IABC Victoria members Ellis Jones and Council on the Ageing (COTA) Victoria recently collaborated on a research study to test commonly held assumptions. The results remind us how quickly everyone is adopting online technologies. What may have been correct 12 months ago may be an assumption today. In an environment of rapid change affecting both industry and government, online community engagement has become increasingly important to ensure stakeholder participation.
Considerable research has been gathered on seniors’ internet use and we know that their personal access to and use of the internet continues its steady trajectory. However, there is little investigation on how they employ web 2.0 tools, such as those found on social media platforms, in their daily lives. Tools, which in recent times, have provided a platform to so many communities which previously struggled to have their opinions heard. 51% of Australia’s population is on Facebook and we do not consider seniors to be a part of this subset. There is an absence of detailed study around their participation in online discussions. This absence “assumes” that they do not use social media and therefore will not participate in online community consultation activities.

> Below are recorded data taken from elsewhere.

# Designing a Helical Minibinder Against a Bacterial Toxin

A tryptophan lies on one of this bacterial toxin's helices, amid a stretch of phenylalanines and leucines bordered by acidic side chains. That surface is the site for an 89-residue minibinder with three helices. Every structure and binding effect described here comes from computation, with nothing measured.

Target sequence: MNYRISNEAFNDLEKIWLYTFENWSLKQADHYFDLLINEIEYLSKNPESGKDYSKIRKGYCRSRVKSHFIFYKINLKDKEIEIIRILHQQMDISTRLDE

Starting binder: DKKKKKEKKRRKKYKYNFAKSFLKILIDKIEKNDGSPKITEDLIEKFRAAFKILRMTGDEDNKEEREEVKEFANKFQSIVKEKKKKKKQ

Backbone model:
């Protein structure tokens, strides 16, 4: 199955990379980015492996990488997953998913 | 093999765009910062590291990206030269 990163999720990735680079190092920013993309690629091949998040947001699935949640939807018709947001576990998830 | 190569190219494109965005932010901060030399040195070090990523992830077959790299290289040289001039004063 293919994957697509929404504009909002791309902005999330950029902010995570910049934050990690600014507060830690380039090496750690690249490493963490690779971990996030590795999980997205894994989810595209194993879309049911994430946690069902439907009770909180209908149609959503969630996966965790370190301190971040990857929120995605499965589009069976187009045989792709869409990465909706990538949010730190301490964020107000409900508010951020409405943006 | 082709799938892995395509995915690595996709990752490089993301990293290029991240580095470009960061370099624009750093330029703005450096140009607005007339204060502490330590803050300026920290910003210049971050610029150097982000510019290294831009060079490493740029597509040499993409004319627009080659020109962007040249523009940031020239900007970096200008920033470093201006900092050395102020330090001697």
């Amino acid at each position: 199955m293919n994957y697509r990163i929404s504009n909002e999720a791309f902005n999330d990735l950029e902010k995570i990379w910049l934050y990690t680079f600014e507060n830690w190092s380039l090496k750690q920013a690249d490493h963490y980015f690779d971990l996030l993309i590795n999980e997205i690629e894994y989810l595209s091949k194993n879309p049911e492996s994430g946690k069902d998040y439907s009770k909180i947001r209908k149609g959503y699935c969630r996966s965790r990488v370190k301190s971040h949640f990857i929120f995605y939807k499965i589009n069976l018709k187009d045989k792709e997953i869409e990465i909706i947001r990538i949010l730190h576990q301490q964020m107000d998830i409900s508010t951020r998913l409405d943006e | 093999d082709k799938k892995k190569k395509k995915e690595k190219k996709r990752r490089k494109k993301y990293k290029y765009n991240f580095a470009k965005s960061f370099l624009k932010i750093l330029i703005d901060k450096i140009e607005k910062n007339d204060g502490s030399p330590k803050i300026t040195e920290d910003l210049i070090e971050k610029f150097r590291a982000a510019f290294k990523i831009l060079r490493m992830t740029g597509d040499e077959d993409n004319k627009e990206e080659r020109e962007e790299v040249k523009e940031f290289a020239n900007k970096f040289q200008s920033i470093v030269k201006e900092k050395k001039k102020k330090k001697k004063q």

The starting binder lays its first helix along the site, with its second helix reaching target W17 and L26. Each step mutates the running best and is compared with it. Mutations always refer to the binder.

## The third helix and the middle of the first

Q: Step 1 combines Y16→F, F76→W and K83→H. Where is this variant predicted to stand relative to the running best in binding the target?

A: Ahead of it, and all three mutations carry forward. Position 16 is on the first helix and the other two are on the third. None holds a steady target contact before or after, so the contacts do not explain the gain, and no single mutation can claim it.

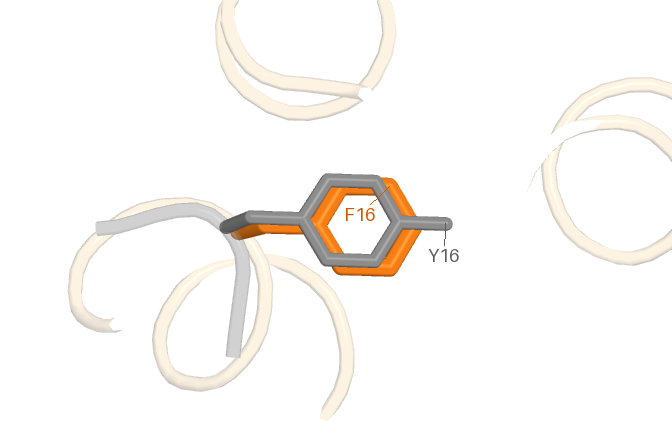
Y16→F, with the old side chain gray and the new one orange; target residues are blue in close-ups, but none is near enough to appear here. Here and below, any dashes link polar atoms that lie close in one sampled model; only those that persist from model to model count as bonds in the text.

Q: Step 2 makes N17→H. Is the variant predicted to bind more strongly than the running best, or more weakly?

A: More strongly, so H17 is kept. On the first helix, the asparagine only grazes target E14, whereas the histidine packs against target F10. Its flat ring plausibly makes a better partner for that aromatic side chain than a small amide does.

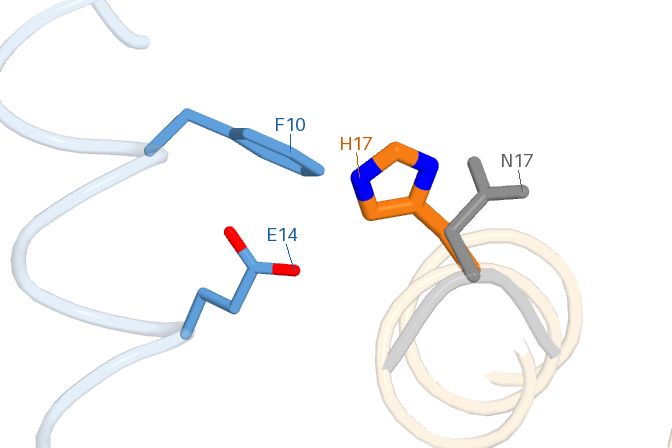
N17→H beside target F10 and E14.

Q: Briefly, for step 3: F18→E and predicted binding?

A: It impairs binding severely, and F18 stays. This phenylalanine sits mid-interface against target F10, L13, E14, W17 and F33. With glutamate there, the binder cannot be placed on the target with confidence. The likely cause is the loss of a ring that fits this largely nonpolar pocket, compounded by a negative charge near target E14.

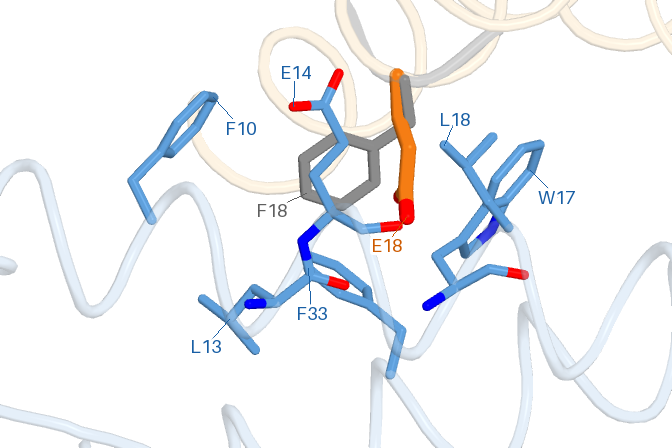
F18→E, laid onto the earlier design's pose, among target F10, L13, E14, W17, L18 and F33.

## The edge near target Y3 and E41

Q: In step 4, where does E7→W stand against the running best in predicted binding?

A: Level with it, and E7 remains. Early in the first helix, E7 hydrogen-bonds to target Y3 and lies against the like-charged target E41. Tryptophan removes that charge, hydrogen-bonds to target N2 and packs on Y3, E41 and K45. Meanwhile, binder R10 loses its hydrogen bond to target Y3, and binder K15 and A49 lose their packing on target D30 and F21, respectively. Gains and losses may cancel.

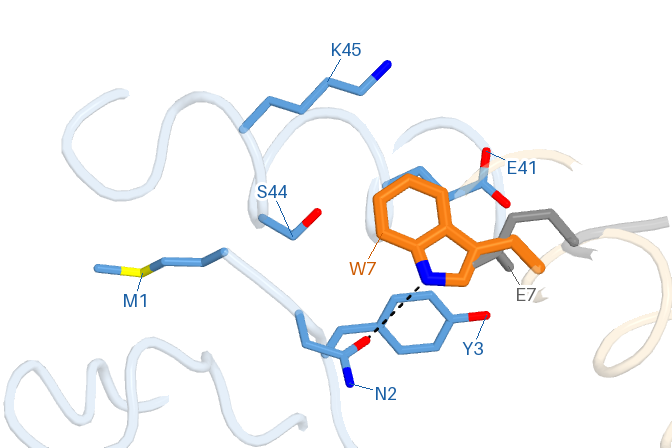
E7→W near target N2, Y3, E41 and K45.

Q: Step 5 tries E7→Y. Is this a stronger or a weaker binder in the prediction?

Kate Crawshaw, Director of Engagement at Ellis Jones noted:
The study results are good news for the commonwealth government as it rolls out the national broadband network and government 2.0 strategies to deliver healthcare, education and other services online. Importantly, it opens the door to greater engagement with older people to understand their concerns.
Social integration is crucial for the overall wellbeing of older people who are more prone to social exclusion because of the natural ageing process. There are significant benefits in the ability for those with reduced mobility to connect and communicate with people within their pre-existing social group and others with shared interests.